- [TASK TO COMPLETE]: Treat the line containing "A model of the" as the last one, and return every line exactly from the first line of the material below up to it.

++++ SOURCE DATA

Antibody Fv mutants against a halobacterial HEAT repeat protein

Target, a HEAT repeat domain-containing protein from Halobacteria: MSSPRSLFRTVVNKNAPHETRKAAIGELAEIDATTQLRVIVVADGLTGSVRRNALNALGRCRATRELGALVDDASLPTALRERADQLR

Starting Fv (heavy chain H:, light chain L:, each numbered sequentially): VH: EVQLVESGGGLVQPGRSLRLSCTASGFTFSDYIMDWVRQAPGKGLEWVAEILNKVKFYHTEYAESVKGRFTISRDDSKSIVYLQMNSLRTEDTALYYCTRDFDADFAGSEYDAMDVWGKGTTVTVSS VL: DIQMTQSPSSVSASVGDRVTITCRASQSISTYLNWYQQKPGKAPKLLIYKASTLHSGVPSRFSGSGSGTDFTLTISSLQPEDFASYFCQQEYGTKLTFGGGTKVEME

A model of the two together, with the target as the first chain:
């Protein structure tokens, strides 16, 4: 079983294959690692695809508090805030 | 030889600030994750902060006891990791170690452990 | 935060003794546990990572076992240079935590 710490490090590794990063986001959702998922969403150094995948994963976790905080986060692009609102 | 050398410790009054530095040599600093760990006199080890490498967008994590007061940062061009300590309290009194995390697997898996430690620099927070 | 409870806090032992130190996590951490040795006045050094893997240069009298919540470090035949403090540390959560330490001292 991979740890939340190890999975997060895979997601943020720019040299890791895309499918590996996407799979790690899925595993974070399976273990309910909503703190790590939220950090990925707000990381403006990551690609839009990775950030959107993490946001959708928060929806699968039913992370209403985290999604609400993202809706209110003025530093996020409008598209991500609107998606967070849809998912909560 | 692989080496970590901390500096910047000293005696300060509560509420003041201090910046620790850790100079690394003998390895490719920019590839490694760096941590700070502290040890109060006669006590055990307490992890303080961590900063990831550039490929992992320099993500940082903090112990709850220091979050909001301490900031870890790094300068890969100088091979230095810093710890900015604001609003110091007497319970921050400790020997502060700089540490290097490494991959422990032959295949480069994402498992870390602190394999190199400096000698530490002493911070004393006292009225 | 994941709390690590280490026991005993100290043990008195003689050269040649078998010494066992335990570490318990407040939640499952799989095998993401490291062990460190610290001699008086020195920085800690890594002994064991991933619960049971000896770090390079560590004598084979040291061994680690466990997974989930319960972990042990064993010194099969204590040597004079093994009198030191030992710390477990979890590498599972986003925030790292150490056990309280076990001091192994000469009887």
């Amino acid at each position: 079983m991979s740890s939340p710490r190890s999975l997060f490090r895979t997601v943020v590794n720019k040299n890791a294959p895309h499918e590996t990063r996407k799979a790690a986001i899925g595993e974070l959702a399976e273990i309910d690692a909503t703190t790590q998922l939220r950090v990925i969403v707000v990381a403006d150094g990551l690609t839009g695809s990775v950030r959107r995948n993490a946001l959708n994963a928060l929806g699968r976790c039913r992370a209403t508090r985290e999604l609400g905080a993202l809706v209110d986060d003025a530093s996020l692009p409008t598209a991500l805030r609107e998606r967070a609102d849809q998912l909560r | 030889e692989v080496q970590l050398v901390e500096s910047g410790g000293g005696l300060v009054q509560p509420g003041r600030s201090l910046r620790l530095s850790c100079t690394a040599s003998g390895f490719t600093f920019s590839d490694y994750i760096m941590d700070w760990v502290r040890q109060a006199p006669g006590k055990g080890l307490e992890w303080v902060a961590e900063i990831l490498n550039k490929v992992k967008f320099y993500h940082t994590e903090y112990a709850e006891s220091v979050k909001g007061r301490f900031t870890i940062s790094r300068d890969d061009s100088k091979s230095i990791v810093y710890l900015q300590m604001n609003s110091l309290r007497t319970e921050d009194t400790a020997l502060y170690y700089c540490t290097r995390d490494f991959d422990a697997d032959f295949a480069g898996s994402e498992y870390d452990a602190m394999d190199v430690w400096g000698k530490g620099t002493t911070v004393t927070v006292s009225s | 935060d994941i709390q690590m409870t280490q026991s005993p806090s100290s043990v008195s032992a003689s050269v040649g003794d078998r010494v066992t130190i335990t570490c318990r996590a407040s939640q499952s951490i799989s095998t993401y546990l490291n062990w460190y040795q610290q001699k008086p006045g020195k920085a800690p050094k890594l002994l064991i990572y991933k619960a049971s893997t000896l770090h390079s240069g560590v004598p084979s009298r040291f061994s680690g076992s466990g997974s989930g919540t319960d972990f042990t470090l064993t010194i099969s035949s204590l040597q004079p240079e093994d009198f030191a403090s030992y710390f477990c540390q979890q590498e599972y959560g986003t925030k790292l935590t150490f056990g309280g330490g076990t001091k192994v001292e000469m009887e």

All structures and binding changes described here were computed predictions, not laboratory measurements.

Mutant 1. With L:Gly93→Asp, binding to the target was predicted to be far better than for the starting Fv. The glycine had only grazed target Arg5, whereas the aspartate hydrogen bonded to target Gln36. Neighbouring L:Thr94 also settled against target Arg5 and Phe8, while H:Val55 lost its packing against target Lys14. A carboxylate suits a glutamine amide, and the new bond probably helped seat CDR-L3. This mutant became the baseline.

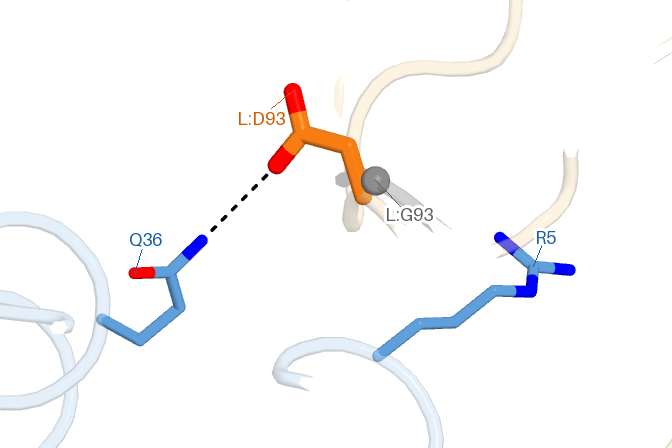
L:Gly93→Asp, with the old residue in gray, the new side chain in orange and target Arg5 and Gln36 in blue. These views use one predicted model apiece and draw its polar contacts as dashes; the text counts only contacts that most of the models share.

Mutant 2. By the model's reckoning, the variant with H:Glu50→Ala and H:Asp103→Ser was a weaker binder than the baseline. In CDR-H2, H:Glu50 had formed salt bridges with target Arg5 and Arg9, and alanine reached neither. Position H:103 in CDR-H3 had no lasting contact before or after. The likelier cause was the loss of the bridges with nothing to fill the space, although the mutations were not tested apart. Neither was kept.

++++++++

- [RESPONSE AREA]:
Antibody Fv mutants against a halobacterial HEAT repeat protein

Target, a HEAT repeat domain-containing protein from Halobacteria: MSSPRSLFRTVVNKNAPHETRKAAIGELAEIDATTQLRVIVVADGLTGSVRRNALNALGRCRATRELGALVDDASLPTALRERADQLR

Starting Fv (heavy chain H:, light chain L:, each numbered sequentially): VH: EVQLVESGGGLVQPGRSLRLSCTASGFTFSDYIMDWVRQAPGKGLEWVAEILNKVKFYHTEYAESVKGRFTISRDDSKSIVYLQMNSLRTEDTALYYCTRDFDADFAGSEYDAMDVWGKGTTVTVSS VL: DIQMTQSPSSVSASVGDRVTITCRASQSISTYLNWYQQKPGKAPKLLIYKASTLHSGVPSRFSGSGSGTDFTLTISSLQPEDFASYFCQQEYGTKLTFGGGTKVEME

A model of the two together, with the target as the first chain:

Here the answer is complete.